• [THE TASK]
Directions for the data below: repeat exactly the lines from the one with "L52Y/L58M is predicted" through the one with "G33A/E57T is predicted", both included, and omit all pictures.

### ENTRIES SUPPLIED

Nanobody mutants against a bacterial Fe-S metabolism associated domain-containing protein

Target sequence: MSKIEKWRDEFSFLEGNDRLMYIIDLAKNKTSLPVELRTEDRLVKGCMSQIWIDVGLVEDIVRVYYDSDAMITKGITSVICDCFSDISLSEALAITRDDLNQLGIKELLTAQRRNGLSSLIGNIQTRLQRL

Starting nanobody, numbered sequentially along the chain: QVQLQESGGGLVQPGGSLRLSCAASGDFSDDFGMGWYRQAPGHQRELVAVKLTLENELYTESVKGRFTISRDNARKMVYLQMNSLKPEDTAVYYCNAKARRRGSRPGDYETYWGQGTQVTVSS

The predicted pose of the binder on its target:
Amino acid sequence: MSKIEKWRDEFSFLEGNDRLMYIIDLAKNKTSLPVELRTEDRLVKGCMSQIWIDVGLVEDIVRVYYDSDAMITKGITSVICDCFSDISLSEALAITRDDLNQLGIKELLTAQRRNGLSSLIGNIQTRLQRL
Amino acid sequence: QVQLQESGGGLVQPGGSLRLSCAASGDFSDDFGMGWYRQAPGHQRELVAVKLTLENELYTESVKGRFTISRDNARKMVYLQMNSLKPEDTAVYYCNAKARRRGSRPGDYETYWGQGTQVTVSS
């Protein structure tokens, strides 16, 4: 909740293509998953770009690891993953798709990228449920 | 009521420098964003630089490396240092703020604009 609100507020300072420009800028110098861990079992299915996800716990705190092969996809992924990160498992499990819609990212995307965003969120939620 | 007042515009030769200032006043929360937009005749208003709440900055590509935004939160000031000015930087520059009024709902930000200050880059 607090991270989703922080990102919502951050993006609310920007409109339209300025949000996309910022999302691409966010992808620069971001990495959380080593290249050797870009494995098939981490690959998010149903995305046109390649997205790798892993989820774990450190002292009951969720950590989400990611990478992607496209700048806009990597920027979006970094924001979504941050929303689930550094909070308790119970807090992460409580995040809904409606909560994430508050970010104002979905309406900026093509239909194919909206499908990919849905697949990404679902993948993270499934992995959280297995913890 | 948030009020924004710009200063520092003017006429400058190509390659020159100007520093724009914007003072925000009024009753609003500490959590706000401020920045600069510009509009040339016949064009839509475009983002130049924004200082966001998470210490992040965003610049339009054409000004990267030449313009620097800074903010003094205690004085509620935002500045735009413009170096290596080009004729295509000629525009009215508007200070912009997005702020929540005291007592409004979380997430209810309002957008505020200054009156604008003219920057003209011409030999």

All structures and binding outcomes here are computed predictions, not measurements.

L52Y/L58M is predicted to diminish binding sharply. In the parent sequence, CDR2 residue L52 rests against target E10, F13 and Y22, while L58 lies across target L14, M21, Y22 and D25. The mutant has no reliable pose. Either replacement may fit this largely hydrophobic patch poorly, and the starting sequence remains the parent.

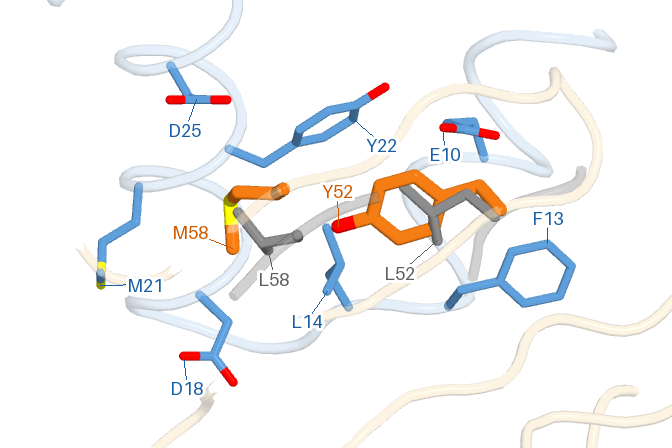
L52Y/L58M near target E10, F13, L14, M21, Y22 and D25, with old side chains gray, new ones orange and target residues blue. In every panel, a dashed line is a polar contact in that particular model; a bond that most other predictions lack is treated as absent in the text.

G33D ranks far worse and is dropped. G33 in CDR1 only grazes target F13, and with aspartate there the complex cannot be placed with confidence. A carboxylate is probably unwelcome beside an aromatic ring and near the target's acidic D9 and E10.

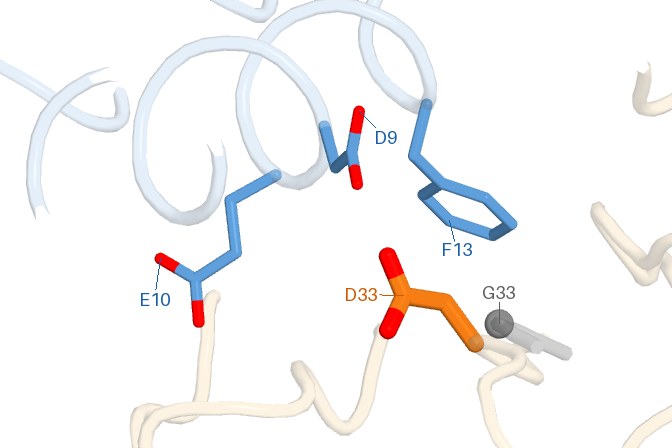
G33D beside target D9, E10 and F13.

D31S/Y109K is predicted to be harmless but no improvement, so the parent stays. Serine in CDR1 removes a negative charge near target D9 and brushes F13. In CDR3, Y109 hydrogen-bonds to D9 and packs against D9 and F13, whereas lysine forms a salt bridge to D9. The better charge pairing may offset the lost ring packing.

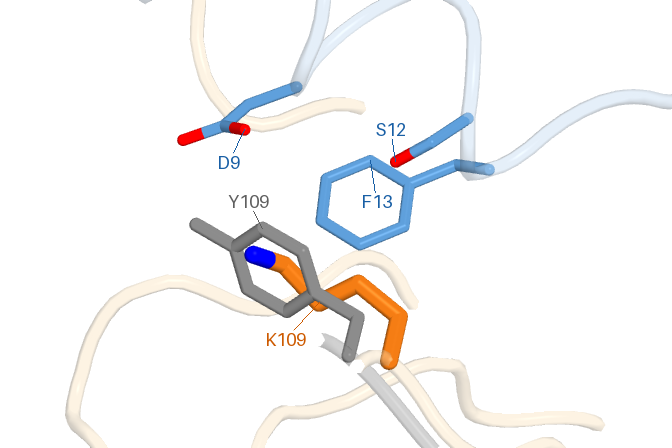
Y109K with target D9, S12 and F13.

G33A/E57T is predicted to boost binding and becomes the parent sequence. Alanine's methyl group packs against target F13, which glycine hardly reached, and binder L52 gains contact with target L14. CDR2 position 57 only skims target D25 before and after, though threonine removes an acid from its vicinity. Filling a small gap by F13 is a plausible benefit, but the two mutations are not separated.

######
### ENTRIES SUPPLIED

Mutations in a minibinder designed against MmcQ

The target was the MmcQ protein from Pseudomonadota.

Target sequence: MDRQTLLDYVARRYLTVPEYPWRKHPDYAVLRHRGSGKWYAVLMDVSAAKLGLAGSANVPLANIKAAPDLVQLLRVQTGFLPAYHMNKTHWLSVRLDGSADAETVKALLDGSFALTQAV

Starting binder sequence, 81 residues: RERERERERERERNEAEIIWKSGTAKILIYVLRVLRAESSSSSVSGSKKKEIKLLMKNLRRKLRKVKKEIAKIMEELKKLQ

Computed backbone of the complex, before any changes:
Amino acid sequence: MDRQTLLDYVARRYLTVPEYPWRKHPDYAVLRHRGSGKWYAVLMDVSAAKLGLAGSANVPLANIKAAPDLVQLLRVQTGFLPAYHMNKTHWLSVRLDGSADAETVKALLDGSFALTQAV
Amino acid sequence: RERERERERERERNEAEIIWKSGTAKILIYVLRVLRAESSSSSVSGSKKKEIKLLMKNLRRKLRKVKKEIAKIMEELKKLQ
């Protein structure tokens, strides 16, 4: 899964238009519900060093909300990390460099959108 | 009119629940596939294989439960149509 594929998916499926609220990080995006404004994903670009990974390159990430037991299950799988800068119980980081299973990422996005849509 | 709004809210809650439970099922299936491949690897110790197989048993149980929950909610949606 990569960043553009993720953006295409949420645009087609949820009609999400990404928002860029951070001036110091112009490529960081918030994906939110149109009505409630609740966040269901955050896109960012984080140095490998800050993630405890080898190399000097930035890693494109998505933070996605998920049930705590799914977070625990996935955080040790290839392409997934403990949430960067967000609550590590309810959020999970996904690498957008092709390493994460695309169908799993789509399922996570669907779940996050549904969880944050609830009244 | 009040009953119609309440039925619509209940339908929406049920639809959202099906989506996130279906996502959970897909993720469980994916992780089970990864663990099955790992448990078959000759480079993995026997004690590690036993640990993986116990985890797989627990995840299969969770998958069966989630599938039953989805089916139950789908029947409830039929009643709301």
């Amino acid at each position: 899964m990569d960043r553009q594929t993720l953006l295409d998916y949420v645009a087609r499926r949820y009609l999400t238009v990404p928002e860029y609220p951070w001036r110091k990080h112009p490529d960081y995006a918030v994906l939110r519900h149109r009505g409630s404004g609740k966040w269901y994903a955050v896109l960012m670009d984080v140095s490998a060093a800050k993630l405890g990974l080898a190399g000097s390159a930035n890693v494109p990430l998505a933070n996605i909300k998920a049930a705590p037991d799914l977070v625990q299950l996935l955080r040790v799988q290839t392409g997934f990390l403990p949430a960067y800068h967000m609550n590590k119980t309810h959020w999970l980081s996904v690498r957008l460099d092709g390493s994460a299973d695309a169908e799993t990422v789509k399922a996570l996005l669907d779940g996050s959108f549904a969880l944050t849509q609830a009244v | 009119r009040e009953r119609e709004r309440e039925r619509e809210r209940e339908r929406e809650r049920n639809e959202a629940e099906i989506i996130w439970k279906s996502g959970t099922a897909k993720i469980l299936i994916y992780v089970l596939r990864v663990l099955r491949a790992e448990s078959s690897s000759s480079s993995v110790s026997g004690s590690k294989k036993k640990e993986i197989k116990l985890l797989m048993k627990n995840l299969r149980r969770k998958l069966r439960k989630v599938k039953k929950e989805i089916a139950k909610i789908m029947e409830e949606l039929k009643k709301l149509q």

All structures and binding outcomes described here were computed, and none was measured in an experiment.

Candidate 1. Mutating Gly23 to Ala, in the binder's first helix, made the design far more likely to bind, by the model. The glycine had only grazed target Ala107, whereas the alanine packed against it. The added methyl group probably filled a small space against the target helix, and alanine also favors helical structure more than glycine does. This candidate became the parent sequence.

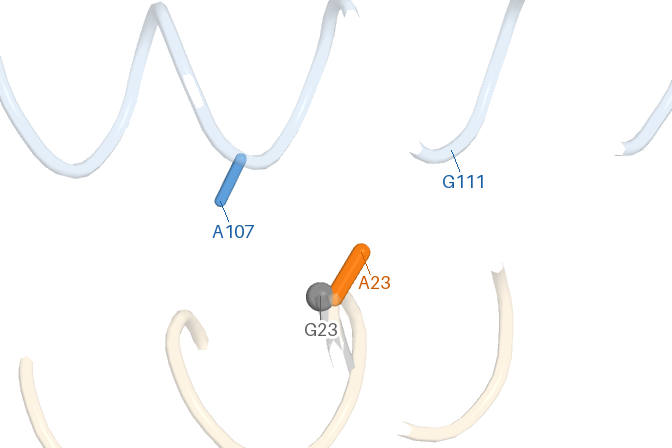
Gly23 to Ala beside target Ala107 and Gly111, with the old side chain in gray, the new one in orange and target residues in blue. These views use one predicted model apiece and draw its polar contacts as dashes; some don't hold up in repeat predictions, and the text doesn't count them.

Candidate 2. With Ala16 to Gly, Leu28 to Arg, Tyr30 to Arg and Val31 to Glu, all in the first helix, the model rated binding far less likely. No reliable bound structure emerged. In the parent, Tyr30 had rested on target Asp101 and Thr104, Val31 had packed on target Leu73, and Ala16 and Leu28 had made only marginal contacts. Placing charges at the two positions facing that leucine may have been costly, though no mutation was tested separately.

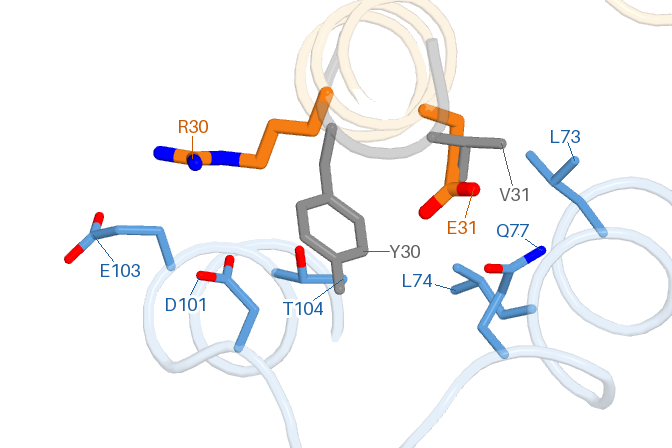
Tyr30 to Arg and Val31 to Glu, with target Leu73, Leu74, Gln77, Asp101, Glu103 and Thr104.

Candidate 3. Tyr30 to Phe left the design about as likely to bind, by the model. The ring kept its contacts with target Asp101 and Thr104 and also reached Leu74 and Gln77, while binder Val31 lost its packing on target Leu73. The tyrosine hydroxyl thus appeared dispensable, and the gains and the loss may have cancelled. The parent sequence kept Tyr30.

######

• [SOLUTION TO THIS TASK]
L52Y/L58M is predicted to diminish binding sharply. In the parent sequence, CDR2 residue L52 rests against target E10, F13 and Y22, while L58 lies across target L14, M21, Y22 and D25. The mutant has no reliable pose. Either replacement may fit this largely hydrophobic patch poorly, and the starting sequence remains the parent.

L52Y/L58M near target E10, F13, L14, M21, Y22 and D25, with old side chains gray, new ones orange and target residues blue. In every panel, a dashed line is a polar contact in that particular model; a bond that most other predictions lack is treated as absent in the text.

G33D ranks far worse and is dropped. G33 in CDR1 only grazes target F13, and with aspartate there the complex cannot be placed with confidence. A carboxylate is probably unwelcome beside an aromatic ring and near the target's acidic D9 and E10.

G33D beside target D9, E10 and F13.

D31S/Y109K is predicted to be harmless but no improvement, so the parent stays. Serine in CDR1 removes a negative charge near target D9 and brushes F13. In CDR3, Y109 hydrogen-bonds to D9 and packs against D9 and F13, whereas lysine forms a salt bridge to D9. The better charge pairing may offset the lost ring packing.

Y109K with target D9, S12 and F13.

G33A/E57T is predicted to boost binding and becomes the parent sequence. Alanine's methyl group packs against target F13, which glycine hardly reached, and binder L52 gains contact with target L14. CDR2 position 57 only skims target D25 before and after, though threonine removes an acid from its vicinity. Filling a small gap by F13 is a plausible benefit, but the two mutations are not separated.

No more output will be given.